UC Davis Student Projects Promote Voter Education

A UC Davis student will be the first to see the returns from California's statewide election on Thursday -- yes, Thursday. Political science major Michael Montesano, a White House intern, will monitor a computer program he wrote as it tabulates on-line -- for the first time -- the votes of more than 80,000 schoolchildren participating in the League of Women Voters' 1998 California Mock Election. He is one of several UC Davis students who have recently contributed to voter education by placing California voter guides and campaign finance information on the World Wide Web. "Students gain a tremendous sense of accomplishment from seeing their work published in a way that it is contributing to statewide efforts in voter education," says associate professor Geoffrey Wandesforde-Smith, who assigns web-based projects in his political science classes.

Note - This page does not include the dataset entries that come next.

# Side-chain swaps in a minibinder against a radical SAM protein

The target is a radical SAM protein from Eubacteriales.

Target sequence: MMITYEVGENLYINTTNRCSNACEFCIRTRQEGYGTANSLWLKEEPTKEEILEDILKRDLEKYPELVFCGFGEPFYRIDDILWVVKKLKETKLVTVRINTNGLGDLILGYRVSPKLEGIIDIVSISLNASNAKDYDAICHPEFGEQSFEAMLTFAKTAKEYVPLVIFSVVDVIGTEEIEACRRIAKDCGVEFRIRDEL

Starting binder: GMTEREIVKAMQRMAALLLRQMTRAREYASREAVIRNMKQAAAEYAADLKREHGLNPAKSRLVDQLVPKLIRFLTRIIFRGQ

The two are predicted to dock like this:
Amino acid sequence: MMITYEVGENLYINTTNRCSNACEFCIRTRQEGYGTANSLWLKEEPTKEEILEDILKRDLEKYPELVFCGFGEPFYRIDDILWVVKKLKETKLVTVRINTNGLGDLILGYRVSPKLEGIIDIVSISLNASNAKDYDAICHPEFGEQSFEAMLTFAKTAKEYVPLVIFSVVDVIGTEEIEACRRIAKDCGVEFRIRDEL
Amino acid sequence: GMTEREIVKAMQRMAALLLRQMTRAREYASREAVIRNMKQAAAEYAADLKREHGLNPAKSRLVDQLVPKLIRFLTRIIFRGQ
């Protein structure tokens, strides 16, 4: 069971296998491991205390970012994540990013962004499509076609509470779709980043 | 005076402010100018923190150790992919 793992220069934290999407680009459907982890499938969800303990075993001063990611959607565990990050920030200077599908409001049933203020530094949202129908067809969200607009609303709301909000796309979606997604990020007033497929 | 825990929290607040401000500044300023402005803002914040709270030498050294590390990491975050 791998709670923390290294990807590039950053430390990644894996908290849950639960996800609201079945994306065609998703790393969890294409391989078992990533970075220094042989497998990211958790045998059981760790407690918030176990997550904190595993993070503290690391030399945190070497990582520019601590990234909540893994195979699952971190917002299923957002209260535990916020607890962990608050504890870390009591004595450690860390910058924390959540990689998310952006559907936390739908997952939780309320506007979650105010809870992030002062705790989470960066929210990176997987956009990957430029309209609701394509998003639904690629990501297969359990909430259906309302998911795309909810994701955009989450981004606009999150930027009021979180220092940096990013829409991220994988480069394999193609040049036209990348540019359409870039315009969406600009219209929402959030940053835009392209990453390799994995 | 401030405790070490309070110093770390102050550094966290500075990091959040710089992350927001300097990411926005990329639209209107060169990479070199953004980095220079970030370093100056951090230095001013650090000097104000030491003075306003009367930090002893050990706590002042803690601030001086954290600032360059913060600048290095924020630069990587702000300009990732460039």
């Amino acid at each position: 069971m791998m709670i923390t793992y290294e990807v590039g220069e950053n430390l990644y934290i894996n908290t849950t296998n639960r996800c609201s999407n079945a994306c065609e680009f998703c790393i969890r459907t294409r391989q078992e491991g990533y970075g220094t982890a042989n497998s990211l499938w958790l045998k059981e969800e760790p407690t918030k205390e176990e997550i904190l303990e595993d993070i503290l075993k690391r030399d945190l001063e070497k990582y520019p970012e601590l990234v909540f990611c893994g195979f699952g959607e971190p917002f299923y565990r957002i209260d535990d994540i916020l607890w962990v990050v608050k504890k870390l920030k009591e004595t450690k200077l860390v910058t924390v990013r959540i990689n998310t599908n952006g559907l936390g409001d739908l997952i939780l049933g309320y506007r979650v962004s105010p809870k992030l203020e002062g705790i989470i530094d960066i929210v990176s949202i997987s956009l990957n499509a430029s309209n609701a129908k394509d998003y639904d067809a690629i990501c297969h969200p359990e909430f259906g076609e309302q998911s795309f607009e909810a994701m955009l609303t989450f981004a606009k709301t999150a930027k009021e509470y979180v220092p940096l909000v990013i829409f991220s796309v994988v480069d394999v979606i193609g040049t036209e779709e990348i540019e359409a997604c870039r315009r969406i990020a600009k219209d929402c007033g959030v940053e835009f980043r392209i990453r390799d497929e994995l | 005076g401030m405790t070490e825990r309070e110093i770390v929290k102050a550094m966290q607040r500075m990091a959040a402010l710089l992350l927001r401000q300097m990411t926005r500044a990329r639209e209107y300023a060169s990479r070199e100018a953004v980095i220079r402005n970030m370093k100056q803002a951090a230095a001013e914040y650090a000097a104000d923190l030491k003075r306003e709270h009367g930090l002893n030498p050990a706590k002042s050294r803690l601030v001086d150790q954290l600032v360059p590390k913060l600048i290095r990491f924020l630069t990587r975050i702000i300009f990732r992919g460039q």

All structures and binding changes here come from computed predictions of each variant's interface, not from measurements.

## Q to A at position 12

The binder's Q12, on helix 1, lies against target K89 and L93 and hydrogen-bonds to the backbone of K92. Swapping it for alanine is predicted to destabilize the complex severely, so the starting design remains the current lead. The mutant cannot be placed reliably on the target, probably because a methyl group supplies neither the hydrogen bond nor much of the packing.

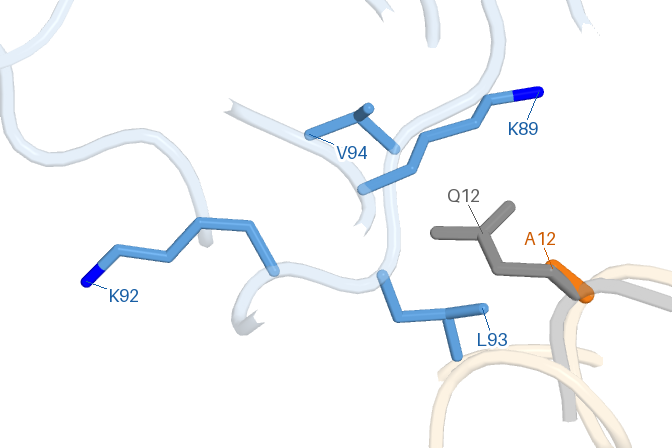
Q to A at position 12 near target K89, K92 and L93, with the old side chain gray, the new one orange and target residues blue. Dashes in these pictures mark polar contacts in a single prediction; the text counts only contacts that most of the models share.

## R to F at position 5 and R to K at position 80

Janette Girod of Pasadena, a UC Davis senior majoring in environmental biology, designed the web pages visible at the mock election's web site . Although Montesano will oversee voter tabulation from a computer lab at the UC Davis Washington Center, the league will announce the results of the mock election at a news conference in Sacramento Thursday evening. Other projects include: * Senior Jamie Scheidegger of Sacramento adapted the league's guide to judicial elections for the web as an advanced academic project. * Senior Alicia Antonetti of Folsom put 20 students' research on campaign contributions on the California Voter Foundation's web site. Other students this fall will update the site as campaigns meet filing deadlines. * Political science students will help update the foundation's Internet Guide to California's Legislature, which UC Davis students helped create last year, to reflect election results.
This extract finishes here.